(DATASET RECORDS Opens)

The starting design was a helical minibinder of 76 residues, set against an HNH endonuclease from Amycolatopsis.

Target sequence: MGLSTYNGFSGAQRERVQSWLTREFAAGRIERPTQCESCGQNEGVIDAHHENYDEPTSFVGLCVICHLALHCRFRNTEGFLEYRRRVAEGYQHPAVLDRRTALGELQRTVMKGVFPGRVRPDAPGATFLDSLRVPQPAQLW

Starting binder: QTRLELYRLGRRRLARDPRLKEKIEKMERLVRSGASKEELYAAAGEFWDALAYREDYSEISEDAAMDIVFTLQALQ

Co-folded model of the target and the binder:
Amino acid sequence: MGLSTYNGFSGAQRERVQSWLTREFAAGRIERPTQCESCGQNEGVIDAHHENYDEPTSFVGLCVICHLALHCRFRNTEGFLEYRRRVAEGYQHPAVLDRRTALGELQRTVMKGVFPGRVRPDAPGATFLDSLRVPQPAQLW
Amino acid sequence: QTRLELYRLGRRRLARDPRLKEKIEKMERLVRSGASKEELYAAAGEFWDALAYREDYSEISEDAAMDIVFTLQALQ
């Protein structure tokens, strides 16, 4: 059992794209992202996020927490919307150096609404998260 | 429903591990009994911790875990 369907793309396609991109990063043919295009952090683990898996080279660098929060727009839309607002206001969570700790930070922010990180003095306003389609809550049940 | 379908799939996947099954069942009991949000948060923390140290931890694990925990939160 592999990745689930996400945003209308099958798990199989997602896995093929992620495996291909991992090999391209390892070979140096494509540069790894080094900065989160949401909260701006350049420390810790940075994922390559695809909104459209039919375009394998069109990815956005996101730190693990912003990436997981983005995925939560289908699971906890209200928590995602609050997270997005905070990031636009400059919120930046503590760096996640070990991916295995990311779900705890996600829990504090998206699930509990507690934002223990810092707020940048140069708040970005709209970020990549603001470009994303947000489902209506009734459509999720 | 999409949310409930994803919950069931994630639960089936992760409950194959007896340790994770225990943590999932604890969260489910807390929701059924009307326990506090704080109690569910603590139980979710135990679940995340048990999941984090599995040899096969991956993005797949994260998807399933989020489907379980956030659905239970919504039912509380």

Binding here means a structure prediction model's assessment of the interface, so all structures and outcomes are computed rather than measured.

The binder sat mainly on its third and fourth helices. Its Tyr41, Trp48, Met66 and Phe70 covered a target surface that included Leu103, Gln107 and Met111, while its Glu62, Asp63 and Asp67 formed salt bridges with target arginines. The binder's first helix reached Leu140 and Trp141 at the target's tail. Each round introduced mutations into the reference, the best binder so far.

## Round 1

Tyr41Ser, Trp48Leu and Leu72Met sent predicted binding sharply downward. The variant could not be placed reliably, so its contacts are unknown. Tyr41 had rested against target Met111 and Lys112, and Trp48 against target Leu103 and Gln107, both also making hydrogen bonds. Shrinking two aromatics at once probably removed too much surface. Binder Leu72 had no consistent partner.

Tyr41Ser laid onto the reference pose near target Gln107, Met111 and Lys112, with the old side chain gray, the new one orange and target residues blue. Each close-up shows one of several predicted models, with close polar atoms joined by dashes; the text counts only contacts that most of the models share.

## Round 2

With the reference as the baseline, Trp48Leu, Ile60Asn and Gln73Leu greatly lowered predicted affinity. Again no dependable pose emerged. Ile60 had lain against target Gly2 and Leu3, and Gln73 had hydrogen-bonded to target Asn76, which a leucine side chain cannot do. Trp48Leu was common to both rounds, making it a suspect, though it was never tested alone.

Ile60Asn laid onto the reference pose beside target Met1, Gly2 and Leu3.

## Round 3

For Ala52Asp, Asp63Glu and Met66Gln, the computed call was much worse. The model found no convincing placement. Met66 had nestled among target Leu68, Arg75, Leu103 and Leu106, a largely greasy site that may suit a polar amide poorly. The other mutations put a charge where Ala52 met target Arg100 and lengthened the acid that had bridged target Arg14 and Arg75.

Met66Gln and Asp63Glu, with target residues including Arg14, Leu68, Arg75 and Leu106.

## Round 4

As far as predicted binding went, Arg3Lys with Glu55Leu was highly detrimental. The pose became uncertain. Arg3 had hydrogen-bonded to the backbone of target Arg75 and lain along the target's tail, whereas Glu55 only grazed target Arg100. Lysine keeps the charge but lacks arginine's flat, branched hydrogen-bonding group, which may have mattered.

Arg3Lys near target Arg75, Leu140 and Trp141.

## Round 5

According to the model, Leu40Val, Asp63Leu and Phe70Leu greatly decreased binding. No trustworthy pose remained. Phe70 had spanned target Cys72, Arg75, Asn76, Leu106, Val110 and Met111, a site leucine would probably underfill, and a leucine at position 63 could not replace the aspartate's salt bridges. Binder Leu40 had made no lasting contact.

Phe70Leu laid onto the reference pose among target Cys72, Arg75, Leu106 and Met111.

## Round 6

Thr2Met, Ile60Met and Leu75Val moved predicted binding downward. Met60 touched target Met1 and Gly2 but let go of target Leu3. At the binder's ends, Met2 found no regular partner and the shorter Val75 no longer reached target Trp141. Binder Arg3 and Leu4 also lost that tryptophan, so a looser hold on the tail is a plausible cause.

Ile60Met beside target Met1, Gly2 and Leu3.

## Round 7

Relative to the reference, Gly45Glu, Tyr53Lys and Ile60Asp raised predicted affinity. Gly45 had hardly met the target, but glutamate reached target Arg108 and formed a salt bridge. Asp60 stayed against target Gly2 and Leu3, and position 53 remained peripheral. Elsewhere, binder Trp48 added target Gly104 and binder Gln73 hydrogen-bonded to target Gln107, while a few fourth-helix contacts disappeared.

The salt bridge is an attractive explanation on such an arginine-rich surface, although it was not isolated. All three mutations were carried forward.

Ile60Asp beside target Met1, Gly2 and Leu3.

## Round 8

(DATASET RECORDS Closes)

Scan the listing above for the word "onto" and show each line where it is found.

Tyr41Ser laid onto the reference pose near target Gln107, Met111 and Lys112, with the old side chain gray, the new one orange and target residues blue. Each close-up shows one of several predicted models, with close polar atoms joined by dashes; the text counts only contacts that most of the models share.
Ile60Asn laid onto the reference pose beside target Met1, Gly2 and Leu3.
Phe70Leu laid onto the reference pose among target Cys72, Arg75, Leu106 and Met111.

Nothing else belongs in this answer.